Congenital stationary night blindness / CSNB (LRIT3-related) - Beagle

What does this test examine?

This genetic test analyses the LRIT3 variant c.762_763delG in the Beagle. The disorder is also described as Congenital Stationary Night Blindness, CSNB, complete CSNB and LRIT3-related night blindness.

What does CSNB mean for the dog?

CSNB is an inherited retinal disorder in which vision in low light is especially impaired. Affected Beagles can function relatively well in daylight, but have difficulty orienting, avoiding obstacles or moving confidently in twilight or darkness. The stationary nature means that the condition is not typically expected to show progressive worsening.

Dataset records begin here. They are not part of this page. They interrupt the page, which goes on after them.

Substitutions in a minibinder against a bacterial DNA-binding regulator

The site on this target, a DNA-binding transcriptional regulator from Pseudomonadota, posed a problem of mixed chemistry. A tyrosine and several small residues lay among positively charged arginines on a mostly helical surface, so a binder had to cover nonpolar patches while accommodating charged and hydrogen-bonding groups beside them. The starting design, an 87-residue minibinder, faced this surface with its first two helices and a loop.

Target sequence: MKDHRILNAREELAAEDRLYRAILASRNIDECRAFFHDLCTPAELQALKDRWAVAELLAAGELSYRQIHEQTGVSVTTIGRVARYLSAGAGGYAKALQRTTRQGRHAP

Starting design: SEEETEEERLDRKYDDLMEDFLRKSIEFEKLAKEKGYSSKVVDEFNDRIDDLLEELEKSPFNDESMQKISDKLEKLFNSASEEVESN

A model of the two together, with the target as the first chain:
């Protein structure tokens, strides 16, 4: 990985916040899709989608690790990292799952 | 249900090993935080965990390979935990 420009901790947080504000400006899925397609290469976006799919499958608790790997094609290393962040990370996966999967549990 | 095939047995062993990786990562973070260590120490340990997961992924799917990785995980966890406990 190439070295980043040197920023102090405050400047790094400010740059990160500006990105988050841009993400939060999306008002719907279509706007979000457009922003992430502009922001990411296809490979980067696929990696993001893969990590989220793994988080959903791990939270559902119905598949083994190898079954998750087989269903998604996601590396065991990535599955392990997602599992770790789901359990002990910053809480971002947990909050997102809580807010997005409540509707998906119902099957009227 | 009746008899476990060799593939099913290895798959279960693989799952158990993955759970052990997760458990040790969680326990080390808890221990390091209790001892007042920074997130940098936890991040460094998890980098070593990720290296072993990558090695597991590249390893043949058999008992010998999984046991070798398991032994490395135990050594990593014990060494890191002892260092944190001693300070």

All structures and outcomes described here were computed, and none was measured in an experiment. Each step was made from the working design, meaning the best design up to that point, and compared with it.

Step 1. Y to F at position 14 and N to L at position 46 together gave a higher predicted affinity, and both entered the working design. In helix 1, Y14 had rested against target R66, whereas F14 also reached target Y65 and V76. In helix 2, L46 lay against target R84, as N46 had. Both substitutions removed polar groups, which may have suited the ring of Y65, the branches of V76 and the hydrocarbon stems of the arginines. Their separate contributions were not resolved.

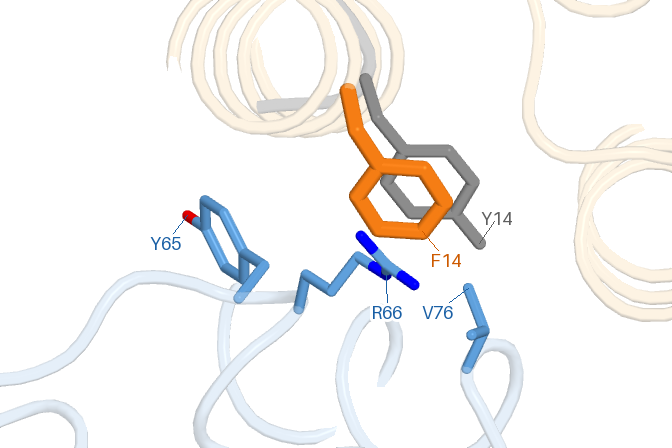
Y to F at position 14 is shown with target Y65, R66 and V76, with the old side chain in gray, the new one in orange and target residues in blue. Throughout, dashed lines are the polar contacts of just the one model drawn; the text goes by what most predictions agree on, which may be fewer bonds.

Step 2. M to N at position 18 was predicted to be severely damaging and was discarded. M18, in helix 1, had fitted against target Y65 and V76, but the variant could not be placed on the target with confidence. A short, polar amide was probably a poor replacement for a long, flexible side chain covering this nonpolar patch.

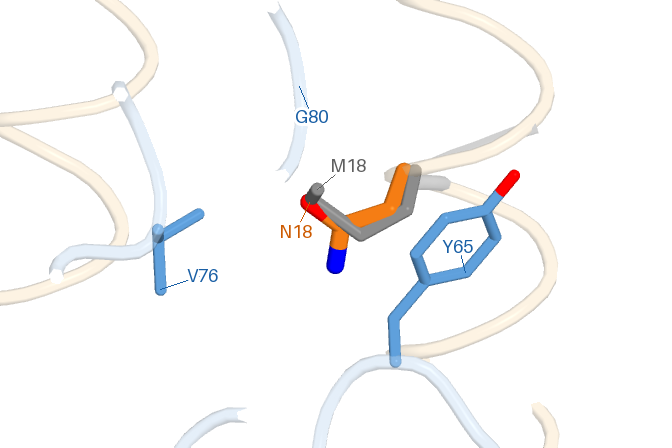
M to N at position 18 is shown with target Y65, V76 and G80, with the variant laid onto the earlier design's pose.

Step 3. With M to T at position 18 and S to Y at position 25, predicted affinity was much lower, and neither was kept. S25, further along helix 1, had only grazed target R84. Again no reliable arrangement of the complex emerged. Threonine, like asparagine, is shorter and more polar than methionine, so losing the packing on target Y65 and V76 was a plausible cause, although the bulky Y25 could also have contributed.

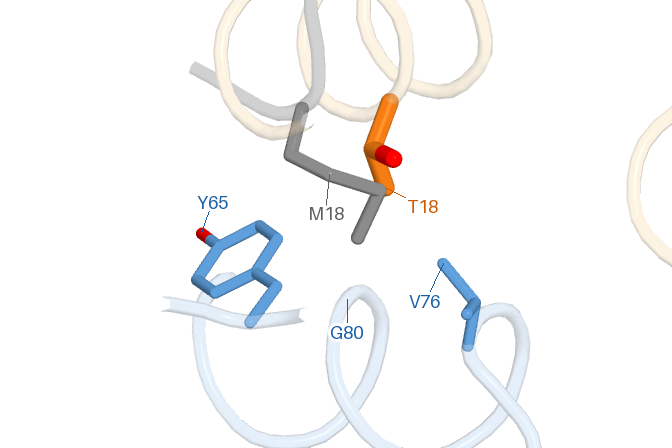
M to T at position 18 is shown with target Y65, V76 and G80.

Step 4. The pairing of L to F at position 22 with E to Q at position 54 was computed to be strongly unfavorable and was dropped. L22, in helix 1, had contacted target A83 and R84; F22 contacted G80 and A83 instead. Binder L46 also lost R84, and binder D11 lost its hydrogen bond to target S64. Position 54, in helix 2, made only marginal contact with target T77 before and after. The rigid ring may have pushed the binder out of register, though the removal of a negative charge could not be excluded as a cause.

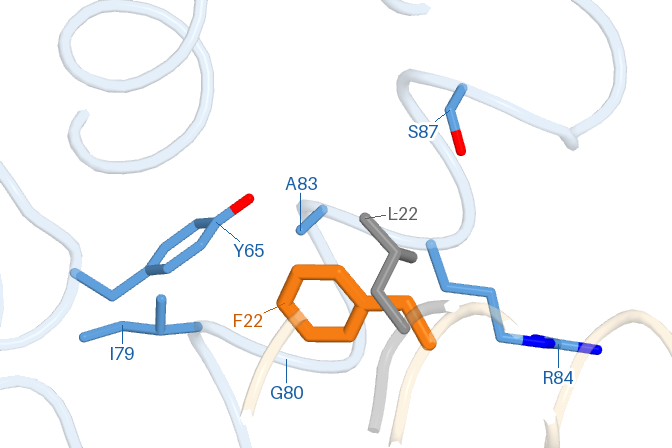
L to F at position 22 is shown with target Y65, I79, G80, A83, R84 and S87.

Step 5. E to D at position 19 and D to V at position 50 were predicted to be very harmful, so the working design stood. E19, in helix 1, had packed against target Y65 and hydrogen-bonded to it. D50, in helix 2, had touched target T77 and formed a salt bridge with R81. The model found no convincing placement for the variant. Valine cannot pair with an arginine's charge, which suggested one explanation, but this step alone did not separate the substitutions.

LRIT3 is important for retinal signal transmission between photoreceptors and ON bipolar cells. This mainly disrupts processing of light signals at low light intensity. For owners, the result can explain why a dog appears normal during the day but becomes hesitant or cautious in the evening or in dark rooms.

Inheritance and result

CSNB in Beagles is inherited as an autosomal recessive trait. Carriers with one copy remain clear of this form but can pass the variant on. Dogs with two copies develop the disorder. Testing breeding dogs allows carriers to be used responsibly with clear-tested partners.

Practical value of this test

• Helps Beagle breeders identify carriers and avoid risk matings.
• Allows healthy carriers to remain in the population through matings with clear-tested partners.
• Provides clear context when a dog is insecure in the dark or has abnormal eye or ERG findings.
• Supports transparent communication with puppy buyers about inherited eye disease in the line.
• Distinguishes LRIT3-related CSNB from other causes of poor vision or night blindness.